Your answer should consist only of the records, copied exactly, with the images removed.

* * * * * * * * *

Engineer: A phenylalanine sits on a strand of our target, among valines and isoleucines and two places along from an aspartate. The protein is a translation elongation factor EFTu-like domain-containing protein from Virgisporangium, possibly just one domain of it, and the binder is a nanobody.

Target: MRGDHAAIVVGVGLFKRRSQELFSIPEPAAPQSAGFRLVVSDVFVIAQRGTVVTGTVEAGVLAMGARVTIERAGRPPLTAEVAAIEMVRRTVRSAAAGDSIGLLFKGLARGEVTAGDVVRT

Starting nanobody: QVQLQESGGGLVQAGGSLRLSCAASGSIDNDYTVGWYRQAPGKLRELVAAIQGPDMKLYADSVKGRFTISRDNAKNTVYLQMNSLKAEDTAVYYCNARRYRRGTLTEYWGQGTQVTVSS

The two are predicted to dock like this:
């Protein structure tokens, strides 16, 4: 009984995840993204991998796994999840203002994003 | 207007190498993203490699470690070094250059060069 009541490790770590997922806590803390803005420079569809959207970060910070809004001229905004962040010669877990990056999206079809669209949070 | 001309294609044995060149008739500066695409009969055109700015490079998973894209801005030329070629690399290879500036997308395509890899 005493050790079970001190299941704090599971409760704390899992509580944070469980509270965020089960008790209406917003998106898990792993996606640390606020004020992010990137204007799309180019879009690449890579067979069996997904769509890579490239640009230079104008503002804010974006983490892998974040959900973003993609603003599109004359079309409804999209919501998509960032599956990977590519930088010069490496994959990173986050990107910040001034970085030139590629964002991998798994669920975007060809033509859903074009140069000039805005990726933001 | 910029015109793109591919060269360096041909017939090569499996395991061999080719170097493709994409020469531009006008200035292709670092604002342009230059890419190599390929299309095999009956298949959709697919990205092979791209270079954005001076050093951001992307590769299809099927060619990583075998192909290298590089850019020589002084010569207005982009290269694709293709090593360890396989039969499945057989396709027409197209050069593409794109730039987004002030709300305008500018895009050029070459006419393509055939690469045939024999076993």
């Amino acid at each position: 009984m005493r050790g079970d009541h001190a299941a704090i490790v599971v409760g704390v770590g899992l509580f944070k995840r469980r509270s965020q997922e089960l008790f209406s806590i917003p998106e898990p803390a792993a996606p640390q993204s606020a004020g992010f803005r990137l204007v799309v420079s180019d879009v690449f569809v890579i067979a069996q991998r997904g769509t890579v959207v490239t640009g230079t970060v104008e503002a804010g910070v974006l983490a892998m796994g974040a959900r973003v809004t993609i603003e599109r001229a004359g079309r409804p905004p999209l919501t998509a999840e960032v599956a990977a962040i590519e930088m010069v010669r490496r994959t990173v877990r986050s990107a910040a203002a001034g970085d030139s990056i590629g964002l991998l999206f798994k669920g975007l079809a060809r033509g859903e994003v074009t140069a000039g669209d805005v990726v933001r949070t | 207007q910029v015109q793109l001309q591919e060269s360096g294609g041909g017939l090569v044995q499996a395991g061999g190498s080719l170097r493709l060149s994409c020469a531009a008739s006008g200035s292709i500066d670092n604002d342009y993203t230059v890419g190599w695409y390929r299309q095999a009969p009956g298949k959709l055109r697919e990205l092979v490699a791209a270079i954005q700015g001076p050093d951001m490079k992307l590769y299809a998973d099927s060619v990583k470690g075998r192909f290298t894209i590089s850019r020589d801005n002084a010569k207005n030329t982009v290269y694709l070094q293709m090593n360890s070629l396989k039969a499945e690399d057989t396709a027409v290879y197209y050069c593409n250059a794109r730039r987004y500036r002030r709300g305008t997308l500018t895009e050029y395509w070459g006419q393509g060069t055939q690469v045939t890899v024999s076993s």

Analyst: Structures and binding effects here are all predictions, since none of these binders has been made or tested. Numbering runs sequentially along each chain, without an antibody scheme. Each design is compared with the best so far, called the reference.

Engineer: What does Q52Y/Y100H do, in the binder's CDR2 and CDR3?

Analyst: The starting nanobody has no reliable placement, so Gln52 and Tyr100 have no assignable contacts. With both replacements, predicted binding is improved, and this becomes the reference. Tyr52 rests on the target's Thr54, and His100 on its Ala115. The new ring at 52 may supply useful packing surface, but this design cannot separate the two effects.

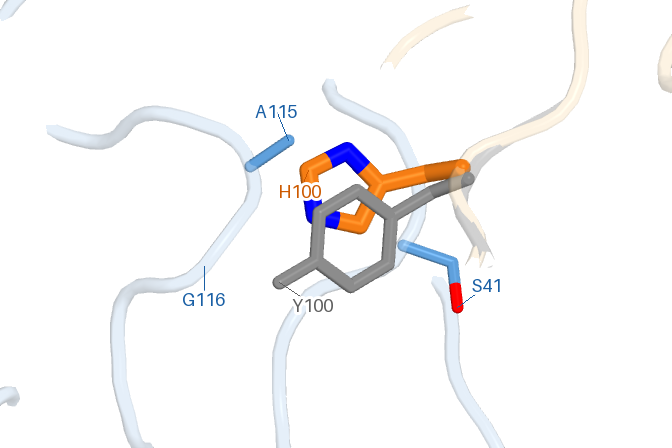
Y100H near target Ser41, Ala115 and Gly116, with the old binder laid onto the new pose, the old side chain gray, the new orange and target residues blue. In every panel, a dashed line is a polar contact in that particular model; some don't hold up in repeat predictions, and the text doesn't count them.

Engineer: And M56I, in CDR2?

* * * * * * * * *

> [Your response]:
Engineer: A phenylalanine sits on a strand of our target, among valines and isoleucines and two places along from an aspartate. The protein is a translation elongation factor EFTu-like domain-containing protein from Virgisporangium, possibly just one domain of it, and the binder is a nanobody.

Target: MRGDHAAIVVGVGLFKRRSQELFSIPEPAAPQSAGFRLVVSDVFVIAQRGTVVTGTVEAGVLAMGARVTIERAGRPPLTAEVAAIEMVRRTVRSAAAGDSIGLLFKGLARGEVTAGDVVRT

Starting nanobody: QVQLQESGGGLVQAGGSLRLSCAASGSIDNDYTVGWYRQAPGKLRELVAAIQGPDMKLYADSVKGRFTISRDNAKNTVYLQMNSLKAEDTAVYYCNARRYRRGTLTEYWGQGTQVTVSS

The two are predicted to dock like this:
């Protein structure tokens, strides 16, 4: 009984995840993204991998796994999840203002994003 | 207007190498993203490699470690070094250059060069 009541490790770590997922806590803390803005420079569809959207970060910070809004001229905004962040010669877990990056999206079809669209949070 | 001309294609044995060149008739500066695409009969055109700015490079998973894209801005030329070629690399290879500036997308395509890899 005493050790079970001190299941704090599971409760704390899992509580944070469980509270965020089960008790209406917003998106898990792993996606640390606020004020992010990137204007799309180019879009690449890579067979069996997904769509890579490239640009230079104008503002804010974006983490892998974040959900973003993609603003599109004359079309409804999209919501998509960032599956990977590519930088010069490496994959990173986050990107910040001034970085030139590629964002991998798994669920975007060809033509859903074009140069000039805005990726933001 | 910029015109793109591919060269360096041909017939090569499996395991061999080719170097493709994409020469531009006008200035292709670092604002342009230059890419190599390929299309095999009956298949959709697919990205092979791209270079954005001076050093951001992307590769299809099927060619990583075998192909290298590089850019020589002084010569207005982009290269694709293709090593360890396989039969499945057989396709027409197209050069593409794109730039987004002030709300305008500018895009050029070459006419393509055939690469045939024999076993």
């Amino acid at each position: 009984m005493r050790g079970d009541h001190a299941a704090i490790v599971v409760g704390v770590g899992l509580f944070k995840r469980r509270s965020q997922e089960l008790f209406s806590i917003p998106e898990p803390a792993a996606p640390q993204s606020a004020g992010f803005r990137l204007v799309v420079s180019d879009v690449f569809v890579i067979a069996q991998r997904g769509t890579v959207v490239t640009g230079t970060v104008e503002a804010g910070v974006l983490a892998m796994g974040a959900r973003v809004t993609i603003e599109r001229a004359g079309r409804p905004p999209l919501t998509a999840e960032v599956a990977a962040i590519e930088m010069v010669r490496r994959t990173v877990r986050s990107a910040a203002a001034g970085d030139s990056i590629g964002l991998l999206f798994k669920g975007l079809a060809r033509g859903e994003v074009t140069a000039g669209d805005v990726v933001r949070t | 207007q910029v015109q793109l001309q591919e060269s360096g294609g041909g017939l090569v044995q499996a395991g061999g190498s080719l170097r493709l060149s994409c020469a531009a008739s006008g200035s292709i500066d670092n604002d342009y993203t230059v890419g190599w695409y390929r299309q095999a009969p009956g298949k959709l055109r697919e990205l092979v490699a791209a270079i954005q700015g001076p050093d951001m490079k992307l590769y299809a998973d099927s060619v990583k470690g075998r192909f290298t894209i590089s850019r020589d801005n002084a010569k207005n030329t982009v290269y694709l070094q293709m090593n360890s070629l396989k039969a499945e690399d057989t396709a027409v290879y197209y050069c593409n250059a794109r730039r987004y500036r002030r709300g305008t997308l500018t895009e050029y395509w070459g006419q393509g060069t055939q690469v045939t890899v024999s076993s």

Analyst: Structures and binding effects here are all predictions, since none of these binders has been made or tested. Numbering runs sequentially along each chain, without an antibody scheme. Each design is compared with the best so far, called the reference.

Engineer: What does Q52Y/Y100H do, in the binder's CDR2 and CDR3?

Analyst: The starting nanobody has no reliable placement, so Gln52 and Tyr100 have no assignable contacts. With both replacements, predicted binding is improved, and this becomes the reference. Tyr52 rests on the target's Thr54, and His100 on its Ala115. The new ring at 52 may supply useful packing surface, but this design cannot separate the two effects.

Y100H near target Ser41, Ala115 and Gly116, with the old binder laid onto the new pose, the old side chain gray, the new orange and target residues blue. In every panel, a dashed line is a polar contact in that particular model; some don't hold up in repeat predictions, and the text doesn't count them.

Engineer: And M56I, in CDR2?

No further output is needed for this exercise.